DIRECTIONS FOR THIS TASK:
Scan the data for "takes" and copy each matching line.

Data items

________

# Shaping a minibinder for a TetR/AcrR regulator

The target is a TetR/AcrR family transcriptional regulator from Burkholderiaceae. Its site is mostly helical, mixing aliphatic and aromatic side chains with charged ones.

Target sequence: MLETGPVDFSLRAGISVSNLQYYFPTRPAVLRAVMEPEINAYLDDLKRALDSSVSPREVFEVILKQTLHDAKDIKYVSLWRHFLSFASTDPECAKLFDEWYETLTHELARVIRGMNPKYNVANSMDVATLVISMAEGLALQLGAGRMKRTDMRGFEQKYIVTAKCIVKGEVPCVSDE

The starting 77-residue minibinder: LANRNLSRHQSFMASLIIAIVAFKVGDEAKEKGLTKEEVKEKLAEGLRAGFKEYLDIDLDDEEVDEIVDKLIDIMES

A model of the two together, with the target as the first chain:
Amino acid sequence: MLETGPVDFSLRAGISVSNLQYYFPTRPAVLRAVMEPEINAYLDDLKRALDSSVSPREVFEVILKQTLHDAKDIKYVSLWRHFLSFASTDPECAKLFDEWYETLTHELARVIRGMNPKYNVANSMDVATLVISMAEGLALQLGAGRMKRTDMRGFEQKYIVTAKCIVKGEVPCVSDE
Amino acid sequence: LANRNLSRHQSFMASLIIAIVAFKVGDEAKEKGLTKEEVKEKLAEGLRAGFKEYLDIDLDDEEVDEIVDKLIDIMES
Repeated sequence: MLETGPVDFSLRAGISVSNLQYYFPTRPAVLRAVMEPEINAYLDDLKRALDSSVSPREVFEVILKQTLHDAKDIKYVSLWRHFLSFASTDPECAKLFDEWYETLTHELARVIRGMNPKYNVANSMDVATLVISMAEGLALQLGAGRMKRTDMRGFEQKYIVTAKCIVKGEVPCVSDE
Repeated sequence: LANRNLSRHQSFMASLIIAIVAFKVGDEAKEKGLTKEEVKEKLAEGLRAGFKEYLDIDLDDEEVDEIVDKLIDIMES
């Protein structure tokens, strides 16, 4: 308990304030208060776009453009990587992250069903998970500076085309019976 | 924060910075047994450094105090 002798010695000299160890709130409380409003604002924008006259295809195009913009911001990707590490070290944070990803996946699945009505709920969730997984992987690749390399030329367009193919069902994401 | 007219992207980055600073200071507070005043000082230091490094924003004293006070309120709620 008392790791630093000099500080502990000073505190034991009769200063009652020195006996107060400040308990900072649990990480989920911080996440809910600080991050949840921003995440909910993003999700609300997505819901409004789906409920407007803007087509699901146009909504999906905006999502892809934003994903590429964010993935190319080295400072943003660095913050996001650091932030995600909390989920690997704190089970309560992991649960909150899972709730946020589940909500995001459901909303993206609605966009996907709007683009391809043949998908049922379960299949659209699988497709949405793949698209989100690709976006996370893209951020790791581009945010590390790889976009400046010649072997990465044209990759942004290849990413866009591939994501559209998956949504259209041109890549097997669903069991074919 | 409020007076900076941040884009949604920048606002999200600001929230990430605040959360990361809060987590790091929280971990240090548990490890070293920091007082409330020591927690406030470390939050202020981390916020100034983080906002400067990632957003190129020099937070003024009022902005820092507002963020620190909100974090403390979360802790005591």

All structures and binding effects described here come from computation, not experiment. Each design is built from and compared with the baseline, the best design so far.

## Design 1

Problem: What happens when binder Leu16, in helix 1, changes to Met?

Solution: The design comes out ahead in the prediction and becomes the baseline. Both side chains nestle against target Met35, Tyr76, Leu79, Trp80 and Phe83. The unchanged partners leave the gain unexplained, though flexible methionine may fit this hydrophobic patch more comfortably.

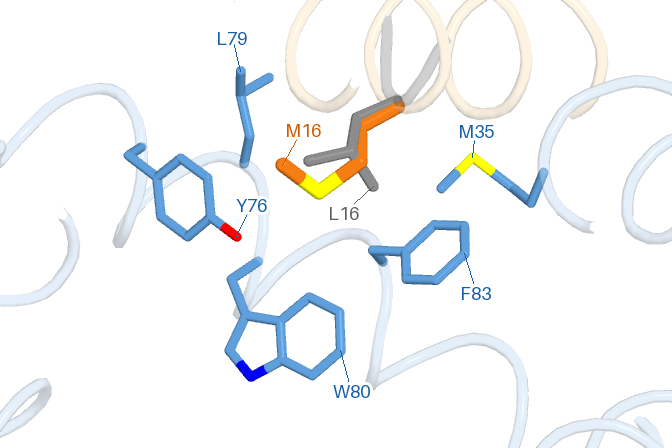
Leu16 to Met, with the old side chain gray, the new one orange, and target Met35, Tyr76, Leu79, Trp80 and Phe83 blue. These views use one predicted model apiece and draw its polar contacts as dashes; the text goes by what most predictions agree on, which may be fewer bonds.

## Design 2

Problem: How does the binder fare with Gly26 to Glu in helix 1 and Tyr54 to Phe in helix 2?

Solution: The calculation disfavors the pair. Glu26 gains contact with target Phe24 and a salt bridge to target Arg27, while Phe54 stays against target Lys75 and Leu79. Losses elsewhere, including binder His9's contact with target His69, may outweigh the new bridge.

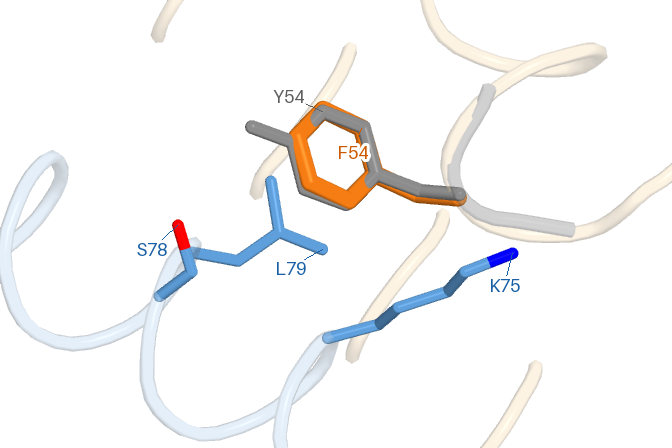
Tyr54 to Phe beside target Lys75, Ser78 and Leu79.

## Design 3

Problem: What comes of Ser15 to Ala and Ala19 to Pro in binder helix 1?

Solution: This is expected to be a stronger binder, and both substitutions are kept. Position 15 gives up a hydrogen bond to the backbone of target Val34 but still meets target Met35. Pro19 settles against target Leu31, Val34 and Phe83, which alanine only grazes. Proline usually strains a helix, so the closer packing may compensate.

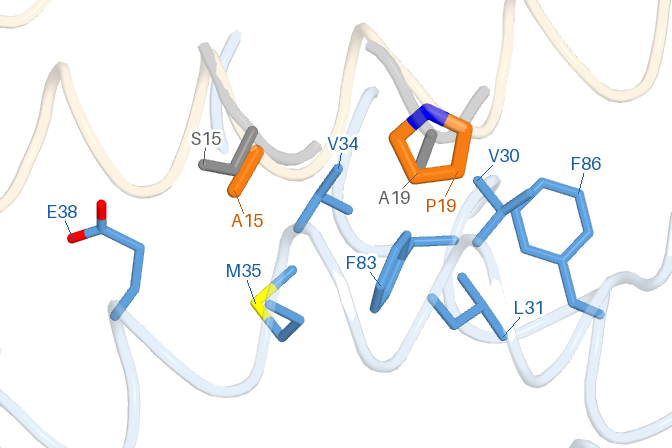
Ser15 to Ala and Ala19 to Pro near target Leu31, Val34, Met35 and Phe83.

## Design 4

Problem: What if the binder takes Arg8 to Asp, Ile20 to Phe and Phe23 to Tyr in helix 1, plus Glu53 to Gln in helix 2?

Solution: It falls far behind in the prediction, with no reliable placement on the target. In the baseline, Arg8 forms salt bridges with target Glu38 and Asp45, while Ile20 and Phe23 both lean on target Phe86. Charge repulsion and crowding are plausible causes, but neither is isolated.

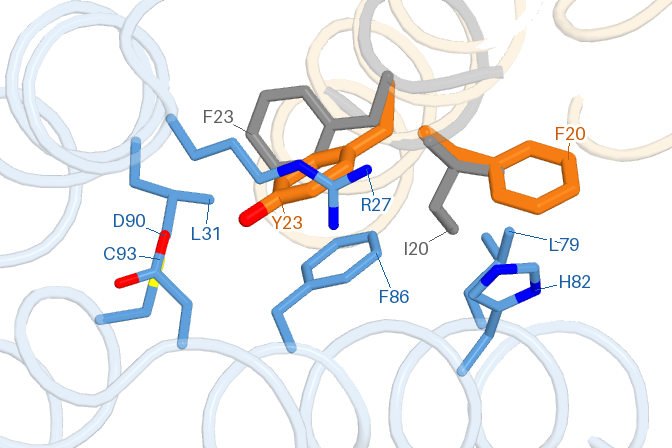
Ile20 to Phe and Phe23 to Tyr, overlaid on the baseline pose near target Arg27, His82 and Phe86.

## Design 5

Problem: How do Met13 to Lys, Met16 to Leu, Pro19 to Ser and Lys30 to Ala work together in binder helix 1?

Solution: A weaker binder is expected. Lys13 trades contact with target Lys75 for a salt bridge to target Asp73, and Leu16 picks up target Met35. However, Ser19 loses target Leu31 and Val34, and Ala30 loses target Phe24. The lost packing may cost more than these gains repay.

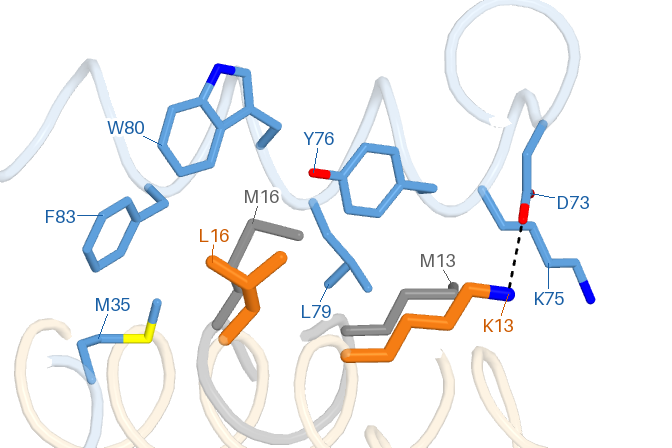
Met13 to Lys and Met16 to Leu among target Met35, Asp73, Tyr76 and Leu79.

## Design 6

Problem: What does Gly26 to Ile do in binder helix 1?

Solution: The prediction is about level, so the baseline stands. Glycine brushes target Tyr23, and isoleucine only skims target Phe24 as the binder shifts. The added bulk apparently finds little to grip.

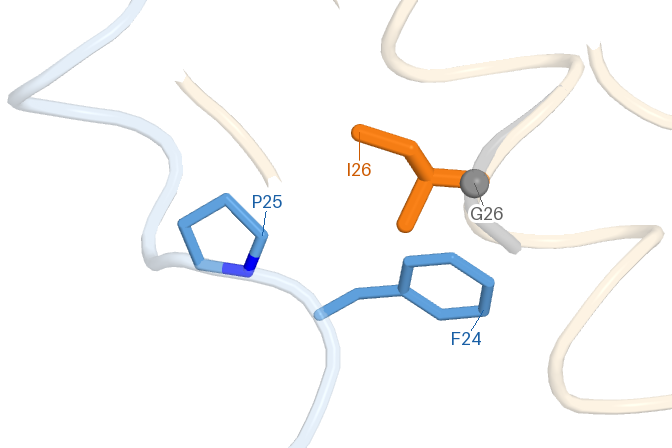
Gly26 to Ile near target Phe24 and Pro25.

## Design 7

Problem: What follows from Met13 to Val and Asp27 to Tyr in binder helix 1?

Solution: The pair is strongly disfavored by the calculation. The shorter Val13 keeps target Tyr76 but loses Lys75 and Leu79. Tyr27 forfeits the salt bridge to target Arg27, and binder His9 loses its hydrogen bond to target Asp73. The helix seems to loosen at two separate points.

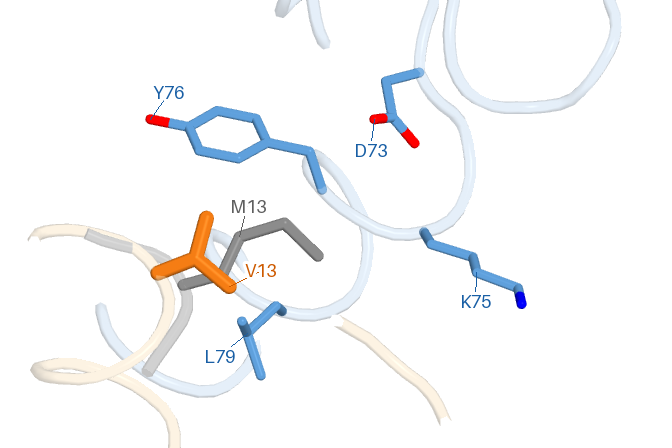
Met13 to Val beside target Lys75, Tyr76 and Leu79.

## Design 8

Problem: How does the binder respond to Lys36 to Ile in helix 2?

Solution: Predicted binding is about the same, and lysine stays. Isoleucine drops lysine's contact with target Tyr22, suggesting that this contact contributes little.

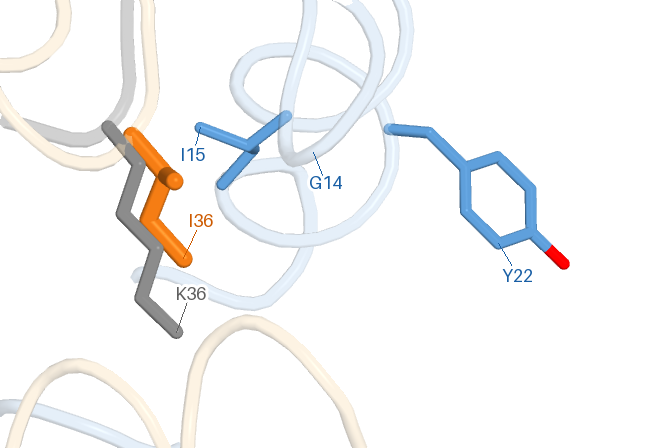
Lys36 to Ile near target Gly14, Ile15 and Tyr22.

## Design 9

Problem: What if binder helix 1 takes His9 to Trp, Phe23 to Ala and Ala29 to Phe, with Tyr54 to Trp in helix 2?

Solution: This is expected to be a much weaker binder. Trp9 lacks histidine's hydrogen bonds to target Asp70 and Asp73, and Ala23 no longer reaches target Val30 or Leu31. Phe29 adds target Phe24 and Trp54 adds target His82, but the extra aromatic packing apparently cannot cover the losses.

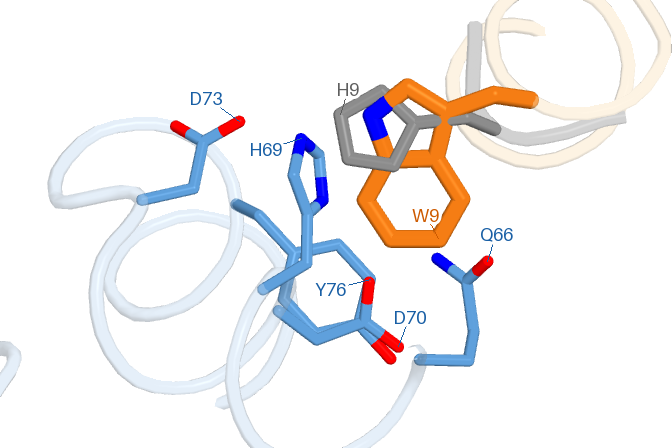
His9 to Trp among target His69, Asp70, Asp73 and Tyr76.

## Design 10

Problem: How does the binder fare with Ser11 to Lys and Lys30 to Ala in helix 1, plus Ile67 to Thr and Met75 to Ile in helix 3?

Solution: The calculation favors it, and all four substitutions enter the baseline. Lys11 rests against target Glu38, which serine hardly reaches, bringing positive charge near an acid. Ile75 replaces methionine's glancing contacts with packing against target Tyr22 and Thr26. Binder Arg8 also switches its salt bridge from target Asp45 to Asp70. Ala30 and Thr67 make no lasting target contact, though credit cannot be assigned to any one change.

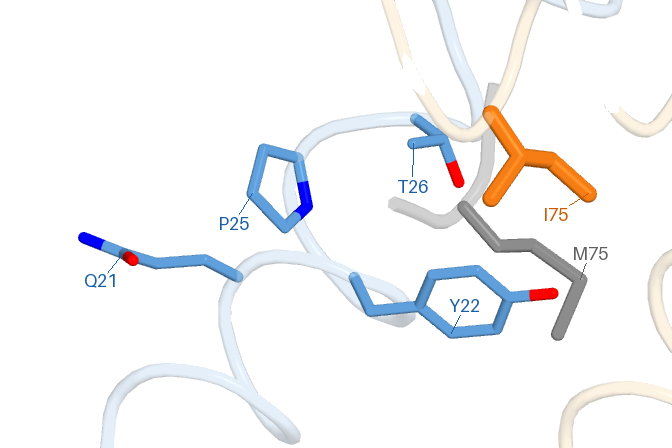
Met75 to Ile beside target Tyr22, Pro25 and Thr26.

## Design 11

________

TASK OUTPUT:
Problem: What if the binder takes Arg8 to Asp, Ile20 to Phe and Phe23 to Tyr in helix 1, plus Glu53 to Gln in helix 2?
Problem: What if binder helix 1 takes His9 to Trp, Phe23 to Ala and Ala29 to Phe, with Tyr54 to Trp in helix 2?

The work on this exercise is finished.